Na początku będzie trochę się kruszyć, ale odrobina cierpliwości i uzyskamy pożądany efekt. Zagniecione formujemy w dwie kule, zawijamy każdą osobno w folie i wstawiamy do schłodzenia na przynajmniej 2 godziny do lodówki.
Jeśli mamy ochotę przygotować ciasto dzień wcześniej, nie ma problemu – noc w lodówce również przetrwa doskonale.
3. Schłodzone kule wyjmuje z lodówki, każdą dzielimy na kilka porcji i rozwałkowujemy na grubość 2 mm. Wycinamy talerzem okrąg i dzielimy na osiem trójkątów jak pizzę.
4. Na każdy trójkąt nakładamy dżem, konfiturę, powidła lub inne nadzienie i rolujemy ciasno od zewnątrz do środka. Na koniec zawijamy delikatnie brzegi rulonika do środka, tak, żeby powstał zgrabny rogalik. Prawda, że proste? No to powtarzamy jeszcze jakieś 40 razy. ;)
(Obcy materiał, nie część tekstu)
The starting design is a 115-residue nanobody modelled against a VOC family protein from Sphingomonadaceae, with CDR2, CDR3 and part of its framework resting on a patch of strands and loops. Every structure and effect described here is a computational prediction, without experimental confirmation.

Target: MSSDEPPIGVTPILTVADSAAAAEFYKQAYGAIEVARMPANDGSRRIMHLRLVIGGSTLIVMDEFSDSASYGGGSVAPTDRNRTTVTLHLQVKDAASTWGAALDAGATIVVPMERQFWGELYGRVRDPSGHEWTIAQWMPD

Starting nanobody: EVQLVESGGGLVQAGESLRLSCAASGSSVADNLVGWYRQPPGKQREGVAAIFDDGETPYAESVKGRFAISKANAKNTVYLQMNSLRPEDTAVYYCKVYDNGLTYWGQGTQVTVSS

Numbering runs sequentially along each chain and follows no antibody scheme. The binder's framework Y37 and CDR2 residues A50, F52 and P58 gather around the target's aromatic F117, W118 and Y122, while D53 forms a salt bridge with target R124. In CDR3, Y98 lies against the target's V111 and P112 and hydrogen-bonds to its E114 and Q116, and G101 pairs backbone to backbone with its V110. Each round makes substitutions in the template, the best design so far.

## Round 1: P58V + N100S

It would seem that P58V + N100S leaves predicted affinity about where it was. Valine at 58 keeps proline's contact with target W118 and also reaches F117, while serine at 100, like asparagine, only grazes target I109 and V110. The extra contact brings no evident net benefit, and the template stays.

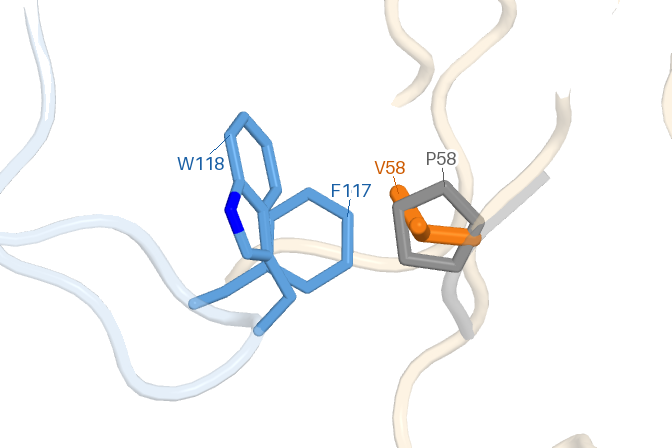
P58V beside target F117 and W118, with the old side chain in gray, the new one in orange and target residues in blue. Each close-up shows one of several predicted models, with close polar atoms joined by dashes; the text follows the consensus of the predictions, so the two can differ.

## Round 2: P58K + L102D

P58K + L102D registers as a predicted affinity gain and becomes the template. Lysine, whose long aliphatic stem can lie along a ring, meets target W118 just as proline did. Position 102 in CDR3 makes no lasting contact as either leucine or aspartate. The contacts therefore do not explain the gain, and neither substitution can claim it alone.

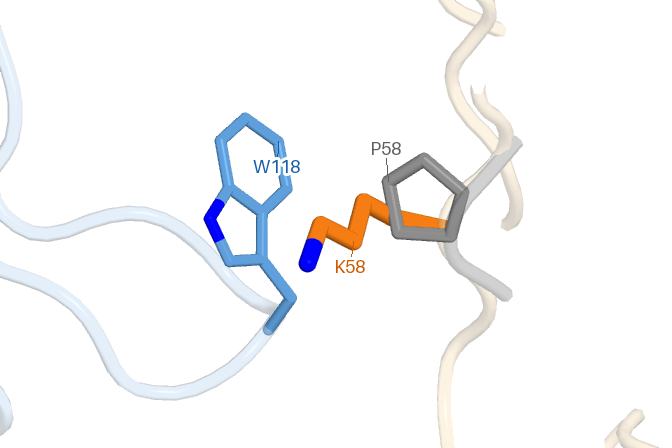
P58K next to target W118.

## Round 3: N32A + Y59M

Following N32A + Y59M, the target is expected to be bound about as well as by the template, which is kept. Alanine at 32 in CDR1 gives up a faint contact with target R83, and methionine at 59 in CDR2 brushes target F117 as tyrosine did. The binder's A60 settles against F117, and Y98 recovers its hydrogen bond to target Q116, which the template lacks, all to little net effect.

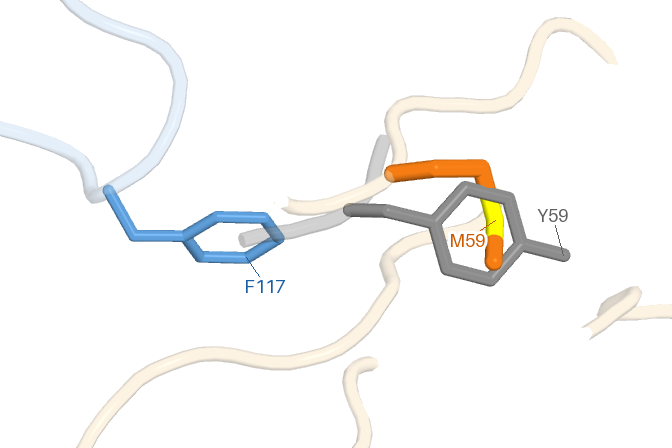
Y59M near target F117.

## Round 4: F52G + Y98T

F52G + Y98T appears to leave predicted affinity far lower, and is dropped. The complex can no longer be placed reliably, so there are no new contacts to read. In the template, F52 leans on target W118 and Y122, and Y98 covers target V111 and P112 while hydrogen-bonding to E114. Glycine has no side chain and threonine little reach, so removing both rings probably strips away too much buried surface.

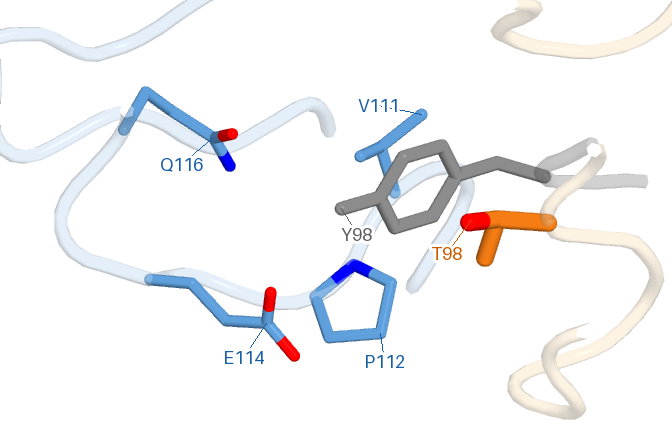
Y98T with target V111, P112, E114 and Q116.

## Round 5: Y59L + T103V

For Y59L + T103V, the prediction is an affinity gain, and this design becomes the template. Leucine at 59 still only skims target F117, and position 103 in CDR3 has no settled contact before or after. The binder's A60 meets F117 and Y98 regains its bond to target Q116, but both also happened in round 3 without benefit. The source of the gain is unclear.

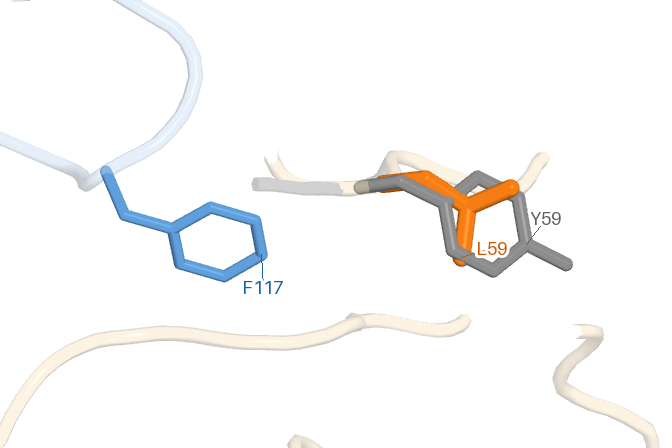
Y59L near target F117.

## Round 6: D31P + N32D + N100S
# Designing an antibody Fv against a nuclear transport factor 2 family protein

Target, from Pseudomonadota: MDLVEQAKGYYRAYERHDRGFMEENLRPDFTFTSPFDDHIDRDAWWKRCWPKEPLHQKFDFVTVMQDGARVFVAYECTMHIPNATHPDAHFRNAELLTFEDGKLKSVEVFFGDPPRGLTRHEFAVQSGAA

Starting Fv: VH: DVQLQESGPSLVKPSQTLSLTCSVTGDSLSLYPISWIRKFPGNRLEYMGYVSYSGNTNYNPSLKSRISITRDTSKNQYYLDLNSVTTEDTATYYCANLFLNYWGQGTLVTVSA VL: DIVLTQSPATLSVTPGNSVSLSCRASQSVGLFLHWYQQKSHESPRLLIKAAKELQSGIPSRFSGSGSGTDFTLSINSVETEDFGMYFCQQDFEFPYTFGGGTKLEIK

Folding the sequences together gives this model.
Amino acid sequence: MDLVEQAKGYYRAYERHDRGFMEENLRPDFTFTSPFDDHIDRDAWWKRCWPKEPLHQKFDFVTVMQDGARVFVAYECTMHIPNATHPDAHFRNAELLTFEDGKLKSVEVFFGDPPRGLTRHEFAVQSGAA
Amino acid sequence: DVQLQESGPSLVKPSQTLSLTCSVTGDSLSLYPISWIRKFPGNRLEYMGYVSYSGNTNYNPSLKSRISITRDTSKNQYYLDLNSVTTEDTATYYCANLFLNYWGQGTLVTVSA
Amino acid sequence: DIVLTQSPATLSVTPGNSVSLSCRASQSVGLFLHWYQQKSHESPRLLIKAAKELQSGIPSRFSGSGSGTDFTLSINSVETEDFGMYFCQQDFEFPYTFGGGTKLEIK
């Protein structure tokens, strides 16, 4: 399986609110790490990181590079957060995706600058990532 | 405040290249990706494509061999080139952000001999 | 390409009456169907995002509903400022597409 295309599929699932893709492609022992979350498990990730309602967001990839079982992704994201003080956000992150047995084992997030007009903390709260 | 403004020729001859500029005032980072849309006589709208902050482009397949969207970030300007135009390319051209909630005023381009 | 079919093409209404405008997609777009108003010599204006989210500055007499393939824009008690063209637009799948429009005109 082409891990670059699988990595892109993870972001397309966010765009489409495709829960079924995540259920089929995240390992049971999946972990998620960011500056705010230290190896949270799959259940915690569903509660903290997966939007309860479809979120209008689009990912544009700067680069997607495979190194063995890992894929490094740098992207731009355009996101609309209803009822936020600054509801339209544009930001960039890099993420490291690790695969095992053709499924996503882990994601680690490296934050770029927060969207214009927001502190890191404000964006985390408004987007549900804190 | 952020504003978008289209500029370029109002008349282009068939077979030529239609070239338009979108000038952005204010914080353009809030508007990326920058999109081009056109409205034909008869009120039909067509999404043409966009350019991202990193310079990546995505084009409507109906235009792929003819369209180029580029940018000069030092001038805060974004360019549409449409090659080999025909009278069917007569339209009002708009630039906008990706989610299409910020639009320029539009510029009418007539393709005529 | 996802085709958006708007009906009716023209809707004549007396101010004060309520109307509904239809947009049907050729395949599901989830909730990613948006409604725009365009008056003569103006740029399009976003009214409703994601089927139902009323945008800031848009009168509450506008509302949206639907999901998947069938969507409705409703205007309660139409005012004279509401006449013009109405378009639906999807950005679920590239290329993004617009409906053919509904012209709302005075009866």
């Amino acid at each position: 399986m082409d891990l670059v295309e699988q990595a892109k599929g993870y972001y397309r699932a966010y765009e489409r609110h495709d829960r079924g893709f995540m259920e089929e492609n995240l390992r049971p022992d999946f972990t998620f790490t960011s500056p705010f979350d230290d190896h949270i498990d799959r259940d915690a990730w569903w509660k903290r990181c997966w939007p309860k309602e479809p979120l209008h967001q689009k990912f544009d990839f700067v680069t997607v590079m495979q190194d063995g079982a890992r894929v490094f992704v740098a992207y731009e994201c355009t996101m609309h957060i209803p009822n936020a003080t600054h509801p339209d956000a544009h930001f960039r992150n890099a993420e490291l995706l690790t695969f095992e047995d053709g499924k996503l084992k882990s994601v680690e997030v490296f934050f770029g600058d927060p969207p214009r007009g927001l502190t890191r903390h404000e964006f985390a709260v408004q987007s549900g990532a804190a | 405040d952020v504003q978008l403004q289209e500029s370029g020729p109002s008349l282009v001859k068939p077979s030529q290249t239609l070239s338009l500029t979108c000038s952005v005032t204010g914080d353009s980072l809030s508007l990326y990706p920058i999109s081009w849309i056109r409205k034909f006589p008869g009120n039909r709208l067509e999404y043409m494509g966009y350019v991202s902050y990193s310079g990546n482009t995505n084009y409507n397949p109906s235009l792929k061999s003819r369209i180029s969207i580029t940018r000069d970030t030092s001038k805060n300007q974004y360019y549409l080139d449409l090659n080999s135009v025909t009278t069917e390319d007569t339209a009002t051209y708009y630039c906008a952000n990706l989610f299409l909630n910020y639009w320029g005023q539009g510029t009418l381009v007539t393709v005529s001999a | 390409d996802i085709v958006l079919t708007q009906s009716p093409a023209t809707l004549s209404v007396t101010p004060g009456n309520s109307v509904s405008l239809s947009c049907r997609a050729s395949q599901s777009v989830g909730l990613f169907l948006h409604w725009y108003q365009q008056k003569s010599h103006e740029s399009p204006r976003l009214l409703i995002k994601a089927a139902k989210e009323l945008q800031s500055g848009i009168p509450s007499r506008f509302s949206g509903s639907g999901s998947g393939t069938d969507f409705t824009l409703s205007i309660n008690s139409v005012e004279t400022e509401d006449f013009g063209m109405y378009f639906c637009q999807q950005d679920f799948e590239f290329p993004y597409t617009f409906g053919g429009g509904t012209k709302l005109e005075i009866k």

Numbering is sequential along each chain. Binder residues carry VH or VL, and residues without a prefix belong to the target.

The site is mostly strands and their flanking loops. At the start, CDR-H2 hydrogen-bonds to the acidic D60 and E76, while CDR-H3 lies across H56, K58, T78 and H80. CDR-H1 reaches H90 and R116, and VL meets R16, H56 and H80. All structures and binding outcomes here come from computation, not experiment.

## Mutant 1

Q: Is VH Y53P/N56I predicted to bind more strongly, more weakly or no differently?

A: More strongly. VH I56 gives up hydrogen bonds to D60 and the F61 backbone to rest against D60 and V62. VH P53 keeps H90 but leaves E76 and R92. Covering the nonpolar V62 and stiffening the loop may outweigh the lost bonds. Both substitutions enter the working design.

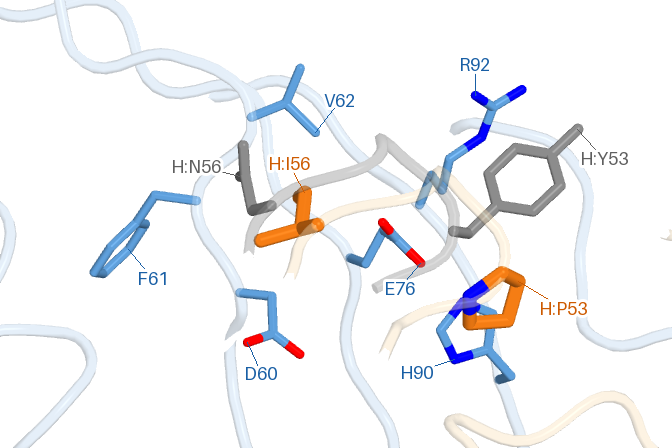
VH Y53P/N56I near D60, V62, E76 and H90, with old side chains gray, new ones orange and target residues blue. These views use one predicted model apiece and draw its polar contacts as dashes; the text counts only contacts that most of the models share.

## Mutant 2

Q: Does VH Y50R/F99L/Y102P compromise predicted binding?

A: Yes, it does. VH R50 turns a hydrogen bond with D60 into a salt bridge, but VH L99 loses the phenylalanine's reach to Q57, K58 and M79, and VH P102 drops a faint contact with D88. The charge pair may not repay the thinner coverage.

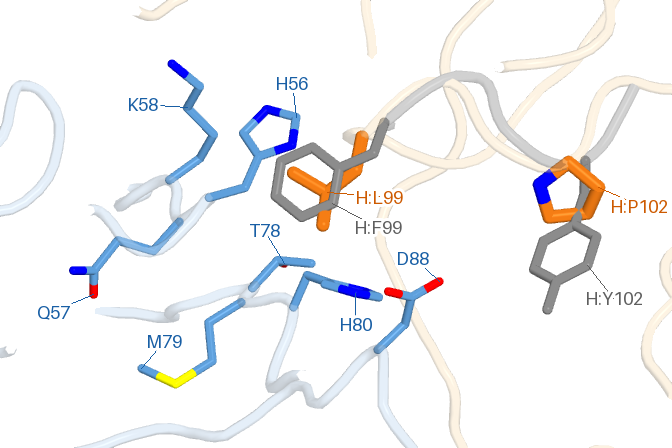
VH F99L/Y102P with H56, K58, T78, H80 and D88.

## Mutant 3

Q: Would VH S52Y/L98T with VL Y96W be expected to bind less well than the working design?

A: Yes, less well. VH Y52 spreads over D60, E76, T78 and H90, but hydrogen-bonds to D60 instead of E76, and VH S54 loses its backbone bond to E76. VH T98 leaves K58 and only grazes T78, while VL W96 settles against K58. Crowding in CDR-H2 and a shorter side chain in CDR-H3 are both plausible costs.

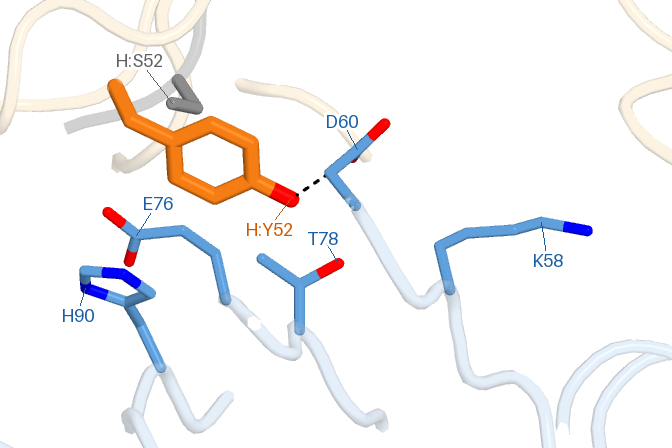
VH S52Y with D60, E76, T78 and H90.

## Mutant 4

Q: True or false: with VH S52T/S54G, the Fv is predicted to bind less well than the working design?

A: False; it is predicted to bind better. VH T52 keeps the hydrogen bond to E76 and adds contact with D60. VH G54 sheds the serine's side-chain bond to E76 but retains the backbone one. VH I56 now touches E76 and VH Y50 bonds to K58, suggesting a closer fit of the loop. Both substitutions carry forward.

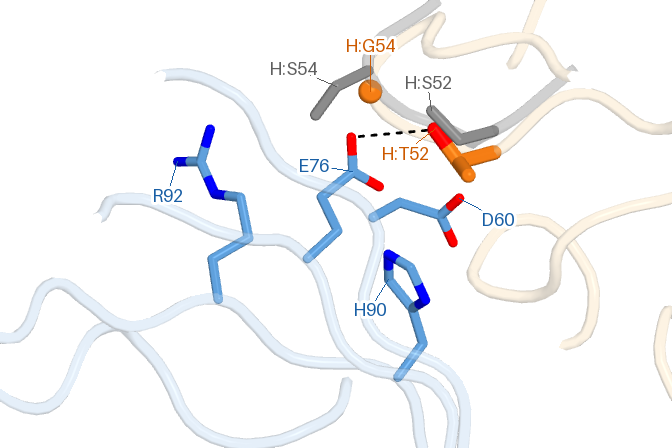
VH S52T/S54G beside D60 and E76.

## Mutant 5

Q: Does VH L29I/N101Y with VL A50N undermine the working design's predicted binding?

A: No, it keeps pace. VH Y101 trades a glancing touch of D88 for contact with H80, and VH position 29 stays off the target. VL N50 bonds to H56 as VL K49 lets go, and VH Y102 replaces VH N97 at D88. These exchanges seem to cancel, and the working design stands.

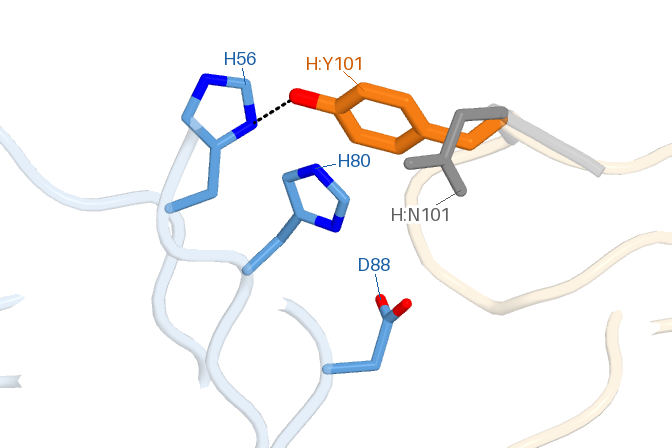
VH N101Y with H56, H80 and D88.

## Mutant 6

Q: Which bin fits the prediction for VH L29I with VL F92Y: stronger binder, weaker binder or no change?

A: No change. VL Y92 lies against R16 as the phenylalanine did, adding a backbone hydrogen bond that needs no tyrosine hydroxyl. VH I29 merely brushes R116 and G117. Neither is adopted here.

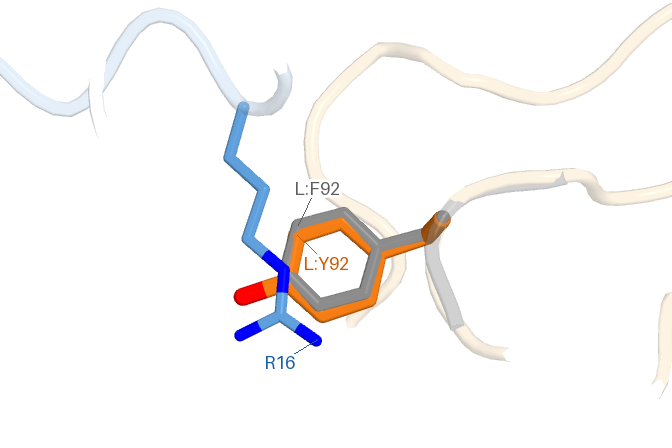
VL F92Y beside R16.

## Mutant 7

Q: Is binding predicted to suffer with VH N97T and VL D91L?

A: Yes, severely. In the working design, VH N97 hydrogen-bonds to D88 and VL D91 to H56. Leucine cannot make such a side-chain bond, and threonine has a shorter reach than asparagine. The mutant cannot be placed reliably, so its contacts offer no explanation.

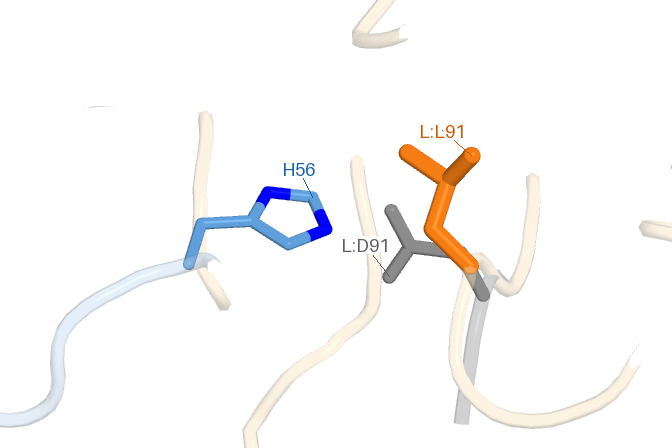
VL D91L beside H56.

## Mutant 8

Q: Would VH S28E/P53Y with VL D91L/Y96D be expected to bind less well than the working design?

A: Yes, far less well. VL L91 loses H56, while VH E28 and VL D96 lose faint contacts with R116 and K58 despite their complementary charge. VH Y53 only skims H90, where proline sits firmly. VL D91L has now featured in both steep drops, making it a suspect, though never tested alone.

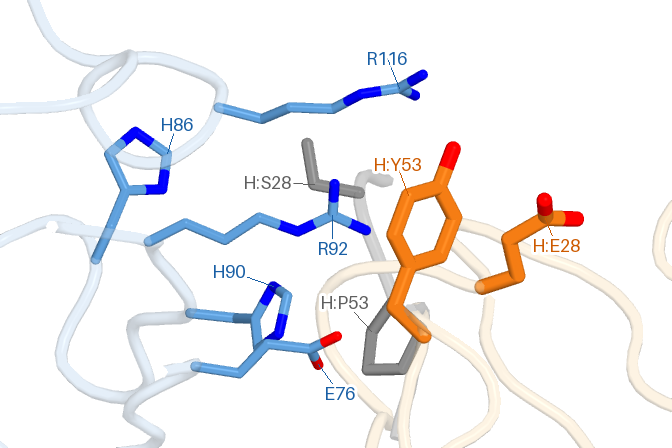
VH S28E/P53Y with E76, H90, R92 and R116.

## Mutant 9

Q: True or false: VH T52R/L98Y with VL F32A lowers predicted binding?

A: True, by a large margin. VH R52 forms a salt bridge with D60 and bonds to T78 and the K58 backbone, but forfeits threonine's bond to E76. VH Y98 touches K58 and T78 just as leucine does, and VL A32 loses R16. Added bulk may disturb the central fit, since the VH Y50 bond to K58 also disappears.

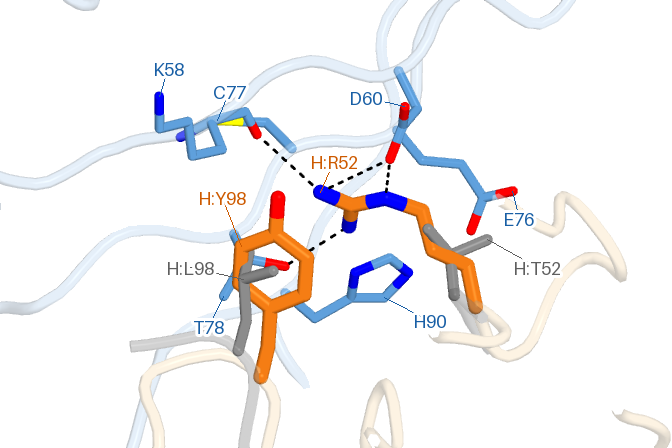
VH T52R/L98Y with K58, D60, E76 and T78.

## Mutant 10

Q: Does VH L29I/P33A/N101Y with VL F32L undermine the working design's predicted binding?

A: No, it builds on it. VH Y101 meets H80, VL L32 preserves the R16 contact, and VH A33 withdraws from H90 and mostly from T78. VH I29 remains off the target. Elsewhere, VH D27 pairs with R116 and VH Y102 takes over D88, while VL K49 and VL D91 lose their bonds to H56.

5. Uformowane rogaliki smarujemy białkiem . Układamy na blasze w wyłożonej papierem do pieczenia (zostawiamy im pewien odstęp, ale bez przesady, to nie drożdżowe ;)) do rozgrzanego piekarnika i pieczemy w temperaturze 190 stopni przez około 20 minut, aż osiągną złoty kolor. Dajemy ostygnąć i gotowe.